Graham Flint of the Gigapxl Project talks about the cameras he uses to capture amazing images of such depth they must be seen to be appreciated. The Project's camera still use film and the resulting images are digitized in a laborious process.
The Project is currently working on the Portrait of America, photographs of interesting locations across the US and Canada as a form of archive. In partnership with Google, the Gigapxl Project hopes to expand its cataloguing process around the world and integrate the results with Google Earth.
Graham Flint, a physicist by profession, has sought to bring the perspective of a physicist to other fields; especially to architecture, astronomy, medicine, military science, photography, and, most recently, to information display. Early in his career, he was co-inventor of the world's first infrared laser rangefinder and subsequently has pioneered the application of lasers in areas as diverse as eye surgery and space-based weaponry. In the context of photography, he has designed cameras for applications which range from cold-war espionage to the Hubble Space Telescope. He has published more than a hundred technical papers and holds a dozen patents.

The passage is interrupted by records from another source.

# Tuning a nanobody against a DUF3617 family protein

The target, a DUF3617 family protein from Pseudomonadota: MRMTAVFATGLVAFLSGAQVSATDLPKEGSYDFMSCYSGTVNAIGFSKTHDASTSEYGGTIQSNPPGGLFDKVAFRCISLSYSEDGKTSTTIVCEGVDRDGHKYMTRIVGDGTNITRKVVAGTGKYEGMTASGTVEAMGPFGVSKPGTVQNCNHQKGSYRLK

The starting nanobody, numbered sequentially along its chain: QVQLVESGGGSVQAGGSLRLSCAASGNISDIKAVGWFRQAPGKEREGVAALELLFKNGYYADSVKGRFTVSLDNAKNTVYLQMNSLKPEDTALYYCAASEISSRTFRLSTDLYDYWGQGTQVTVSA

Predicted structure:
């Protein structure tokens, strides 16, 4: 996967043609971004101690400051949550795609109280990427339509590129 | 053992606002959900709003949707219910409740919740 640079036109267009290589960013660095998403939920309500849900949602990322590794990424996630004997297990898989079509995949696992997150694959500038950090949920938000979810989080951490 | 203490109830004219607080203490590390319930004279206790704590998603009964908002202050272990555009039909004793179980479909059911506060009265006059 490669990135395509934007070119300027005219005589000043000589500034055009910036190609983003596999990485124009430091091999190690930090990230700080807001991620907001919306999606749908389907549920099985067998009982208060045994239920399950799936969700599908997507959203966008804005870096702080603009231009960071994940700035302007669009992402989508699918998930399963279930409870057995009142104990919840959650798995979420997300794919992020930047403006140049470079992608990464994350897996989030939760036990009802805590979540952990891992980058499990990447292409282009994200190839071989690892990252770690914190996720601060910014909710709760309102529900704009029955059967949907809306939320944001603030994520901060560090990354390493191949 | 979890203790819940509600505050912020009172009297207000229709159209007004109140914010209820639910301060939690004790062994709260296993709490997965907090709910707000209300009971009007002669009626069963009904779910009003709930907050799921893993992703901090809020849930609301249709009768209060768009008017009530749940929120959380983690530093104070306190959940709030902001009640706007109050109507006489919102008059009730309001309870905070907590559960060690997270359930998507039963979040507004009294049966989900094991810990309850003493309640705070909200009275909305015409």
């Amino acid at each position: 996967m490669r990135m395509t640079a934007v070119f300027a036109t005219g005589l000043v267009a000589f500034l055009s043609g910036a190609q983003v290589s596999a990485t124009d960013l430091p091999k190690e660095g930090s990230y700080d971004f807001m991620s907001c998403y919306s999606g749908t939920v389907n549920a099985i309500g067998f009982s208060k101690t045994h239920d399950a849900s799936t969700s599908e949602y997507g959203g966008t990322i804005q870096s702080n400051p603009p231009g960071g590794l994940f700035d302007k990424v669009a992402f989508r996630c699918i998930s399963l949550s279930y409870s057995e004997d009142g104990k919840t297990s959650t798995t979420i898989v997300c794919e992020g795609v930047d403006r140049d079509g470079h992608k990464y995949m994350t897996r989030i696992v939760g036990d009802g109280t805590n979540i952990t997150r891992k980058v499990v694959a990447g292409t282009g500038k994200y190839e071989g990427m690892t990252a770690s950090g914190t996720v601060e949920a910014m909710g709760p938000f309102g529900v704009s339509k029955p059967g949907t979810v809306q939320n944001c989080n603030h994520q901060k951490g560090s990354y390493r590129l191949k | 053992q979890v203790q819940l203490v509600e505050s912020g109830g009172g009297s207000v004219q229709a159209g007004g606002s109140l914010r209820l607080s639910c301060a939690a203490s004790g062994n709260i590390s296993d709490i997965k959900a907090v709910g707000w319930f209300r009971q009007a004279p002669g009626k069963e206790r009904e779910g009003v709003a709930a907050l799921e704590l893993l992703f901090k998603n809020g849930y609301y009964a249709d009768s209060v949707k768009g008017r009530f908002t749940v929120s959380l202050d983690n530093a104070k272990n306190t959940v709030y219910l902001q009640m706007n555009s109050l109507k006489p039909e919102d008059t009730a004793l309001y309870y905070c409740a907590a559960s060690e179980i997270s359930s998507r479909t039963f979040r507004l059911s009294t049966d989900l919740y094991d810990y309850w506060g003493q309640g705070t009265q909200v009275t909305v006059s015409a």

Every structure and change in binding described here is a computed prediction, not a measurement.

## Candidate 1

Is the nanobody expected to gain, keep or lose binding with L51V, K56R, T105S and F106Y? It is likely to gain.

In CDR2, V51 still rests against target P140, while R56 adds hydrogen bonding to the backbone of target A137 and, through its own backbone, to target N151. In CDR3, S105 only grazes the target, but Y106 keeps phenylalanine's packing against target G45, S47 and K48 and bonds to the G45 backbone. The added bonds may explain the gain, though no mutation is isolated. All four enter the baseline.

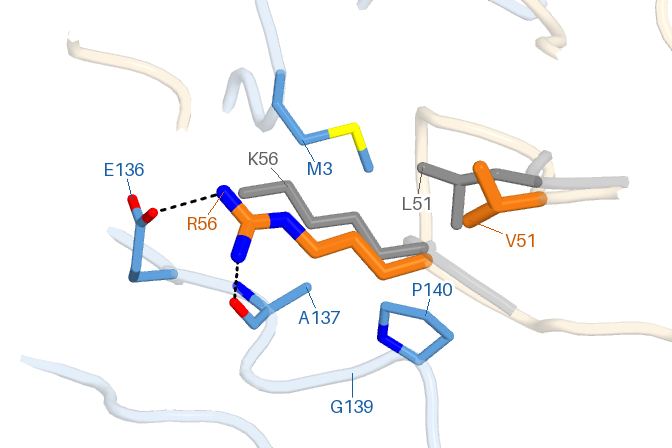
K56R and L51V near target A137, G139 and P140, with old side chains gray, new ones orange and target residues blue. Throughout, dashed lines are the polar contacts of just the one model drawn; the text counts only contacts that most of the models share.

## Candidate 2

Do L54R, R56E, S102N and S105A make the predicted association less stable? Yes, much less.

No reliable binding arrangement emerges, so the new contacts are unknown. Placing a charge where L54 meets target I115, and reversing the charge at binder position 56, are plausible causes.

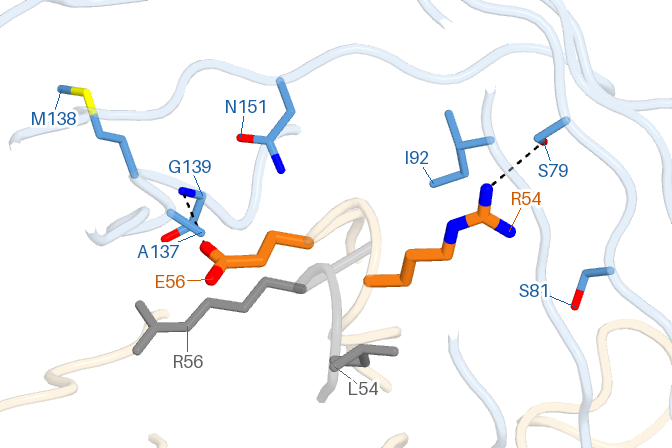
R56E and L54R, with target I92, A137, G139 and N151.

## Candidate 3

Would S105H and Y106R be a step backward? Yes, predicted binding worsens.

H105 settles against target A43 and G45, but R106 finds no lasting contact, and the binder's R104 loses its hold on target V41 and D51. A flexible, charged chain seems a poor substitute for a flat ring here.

Graham has held positions as Chief of Lockheed Martin's Laser Devices Laboratory, as Executive Vice President of International Laser Systems, and as Director of the Air Force's Developmental Optics Facility. Most recently, and until joining the ranks of the semi-retired last year, he served as President and CEO of Photera Technologies, a California-based corporation specializing in ultra-high-resolution imagery and laser digital cinema. Along the way, he has been Chairman of the Laser Division of the U.S. Electronic Industries Association and Co-chairman of the Channel Islands Alternate Energy Commission. As an avocational endeavor, he has pursued the Gigapxl Project, a project which brings together the cutting edges of photographic optics, film technology, and digital processing so as to create landscape photographs which contain unprecedented amounts of information.